Records contained in a dataset
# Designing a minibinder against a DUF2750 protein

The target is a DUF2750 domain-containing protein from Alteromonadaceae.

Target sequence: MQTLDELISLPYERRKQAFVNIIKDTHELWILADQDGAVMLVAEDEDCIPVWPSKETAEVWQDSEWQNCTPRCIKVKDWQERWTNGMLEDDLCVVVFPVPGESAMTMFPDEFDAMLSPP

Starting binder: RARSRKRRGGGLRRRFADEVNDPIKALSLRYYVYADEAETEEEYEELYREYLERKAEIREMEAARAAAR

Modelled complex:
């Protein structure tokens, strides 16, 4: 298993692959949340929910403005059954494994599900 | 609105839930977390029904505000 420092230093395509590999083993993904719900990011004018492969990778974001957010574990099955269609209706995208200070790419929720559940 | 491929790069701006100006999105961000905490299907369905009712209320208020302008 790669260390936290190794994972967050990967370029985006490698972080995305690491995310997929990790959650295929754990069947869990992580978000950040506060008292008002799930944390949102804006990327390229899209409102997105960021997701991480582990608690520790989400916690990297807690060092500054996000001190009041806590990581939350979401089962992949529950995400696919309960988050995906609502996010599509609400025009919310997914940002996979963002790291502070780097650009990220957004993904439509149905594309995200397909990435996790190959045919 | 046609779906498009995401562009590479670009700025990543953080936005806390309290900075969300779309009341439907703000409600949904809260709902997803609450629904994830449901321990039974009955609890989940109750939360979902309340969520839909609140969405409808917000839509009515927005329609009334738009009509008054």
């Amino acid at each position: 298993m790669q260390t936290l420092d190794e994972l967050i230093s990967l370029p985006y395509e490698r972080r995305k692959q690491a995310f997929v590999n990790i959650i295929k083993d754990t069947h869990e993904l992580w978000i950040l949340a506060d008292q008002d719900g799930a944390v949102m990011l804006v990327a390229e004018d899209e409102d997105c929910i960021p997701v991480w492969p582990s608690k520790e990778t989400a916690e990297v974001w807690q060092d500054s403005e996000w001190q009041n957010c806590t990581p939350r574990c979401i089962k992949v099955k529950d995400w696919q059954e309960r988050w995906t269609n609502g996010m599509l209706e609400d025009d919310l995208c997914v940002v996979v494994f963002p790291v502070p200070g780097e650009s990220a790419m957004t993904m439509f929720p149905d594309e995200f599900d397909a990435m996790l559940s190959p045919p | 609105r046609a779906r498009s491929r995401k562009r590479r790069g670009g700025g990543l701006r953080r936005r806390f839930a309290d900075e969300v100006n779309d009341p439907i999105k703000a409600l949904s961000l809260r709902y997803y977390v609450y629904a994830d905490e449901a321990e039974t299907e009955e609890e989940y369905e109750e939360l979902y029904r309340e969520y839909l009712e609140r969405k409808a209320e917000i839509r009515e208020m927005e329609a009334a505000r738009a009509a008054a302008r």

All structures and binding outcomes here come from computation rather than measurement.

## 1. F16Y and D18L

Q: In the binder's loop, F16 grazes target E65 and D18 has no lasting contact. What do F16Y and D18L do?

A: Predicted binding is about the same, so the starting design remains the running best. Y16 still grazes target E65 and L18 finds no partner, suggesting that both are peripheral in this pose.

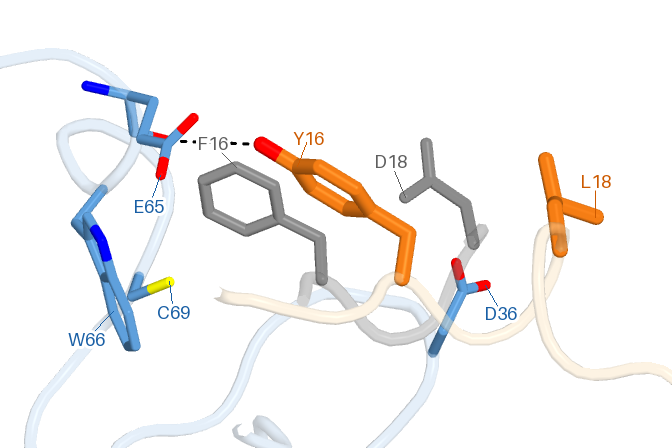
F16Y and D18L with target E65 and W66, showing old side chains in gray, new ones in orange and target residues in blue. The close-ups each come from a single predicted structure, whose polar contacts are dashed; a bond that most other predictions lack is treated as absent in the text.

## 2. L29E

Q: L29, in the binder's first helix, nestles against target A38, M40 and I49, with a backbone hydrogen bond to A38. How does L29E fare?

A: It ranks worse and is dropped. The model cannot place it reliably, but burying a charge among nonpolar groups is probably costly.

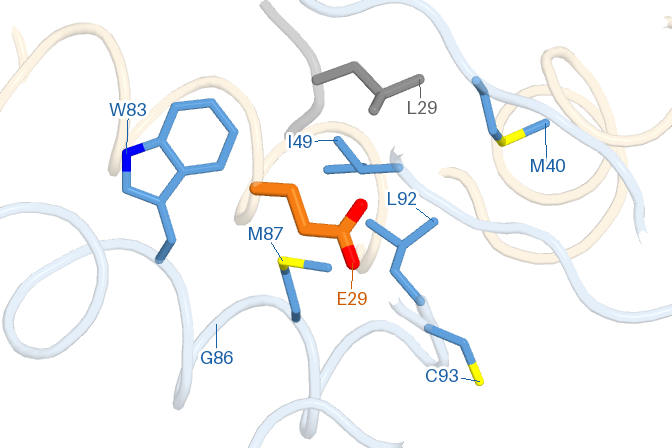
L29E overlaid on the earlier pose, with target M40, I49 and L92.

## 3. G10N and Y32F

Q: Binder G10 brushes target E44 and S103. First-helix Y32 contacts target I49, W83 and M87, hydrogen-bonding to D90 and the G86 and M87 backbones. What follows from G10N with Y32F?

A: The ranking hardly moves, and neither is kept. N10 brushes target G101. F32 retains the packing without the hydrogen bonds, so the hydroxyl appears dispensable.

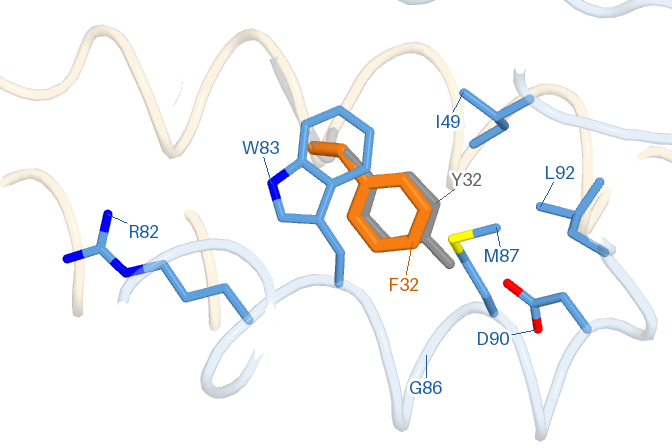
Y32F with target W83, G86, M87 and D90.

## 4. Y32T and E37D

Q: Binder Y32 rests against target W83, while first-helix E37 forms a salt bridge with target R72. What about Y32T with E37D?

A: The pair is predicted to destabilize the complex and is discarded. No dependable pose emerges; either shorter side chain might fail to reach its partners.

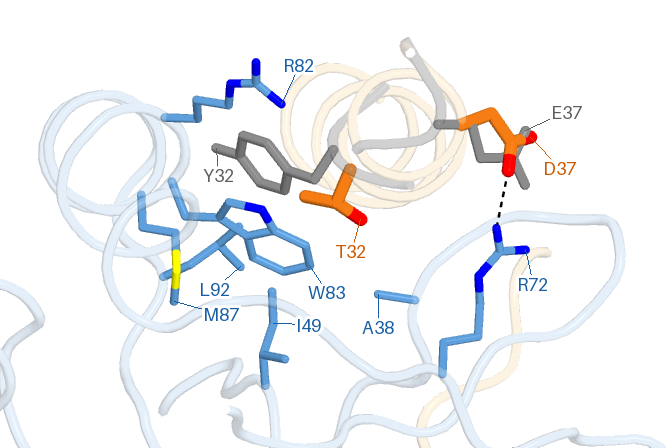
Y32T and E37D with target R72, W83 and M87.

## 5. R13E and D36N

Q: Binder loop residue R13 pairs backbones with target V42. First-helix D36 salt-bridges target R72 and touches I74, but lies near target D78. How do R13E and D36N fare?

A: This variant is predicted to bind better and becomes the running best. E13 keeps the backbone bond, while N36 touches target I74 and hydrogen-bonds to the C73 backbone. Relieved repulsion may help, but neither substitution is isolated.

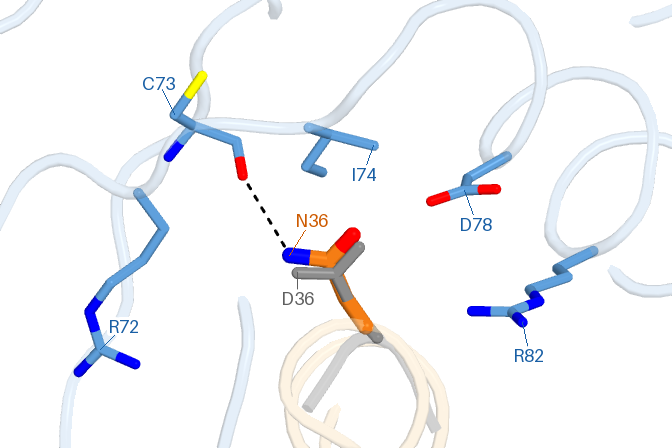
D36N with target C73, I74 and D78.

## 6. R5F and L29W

** Your goal **
Quote the records from their first line to the line with "The target is", inclusive, without adding or dropping anything.

** Output of the exercise **
# Designing a minibinder against a DUF2750 protein

The target is a DUF2750 domain-containing protein from Alteromonadaceae.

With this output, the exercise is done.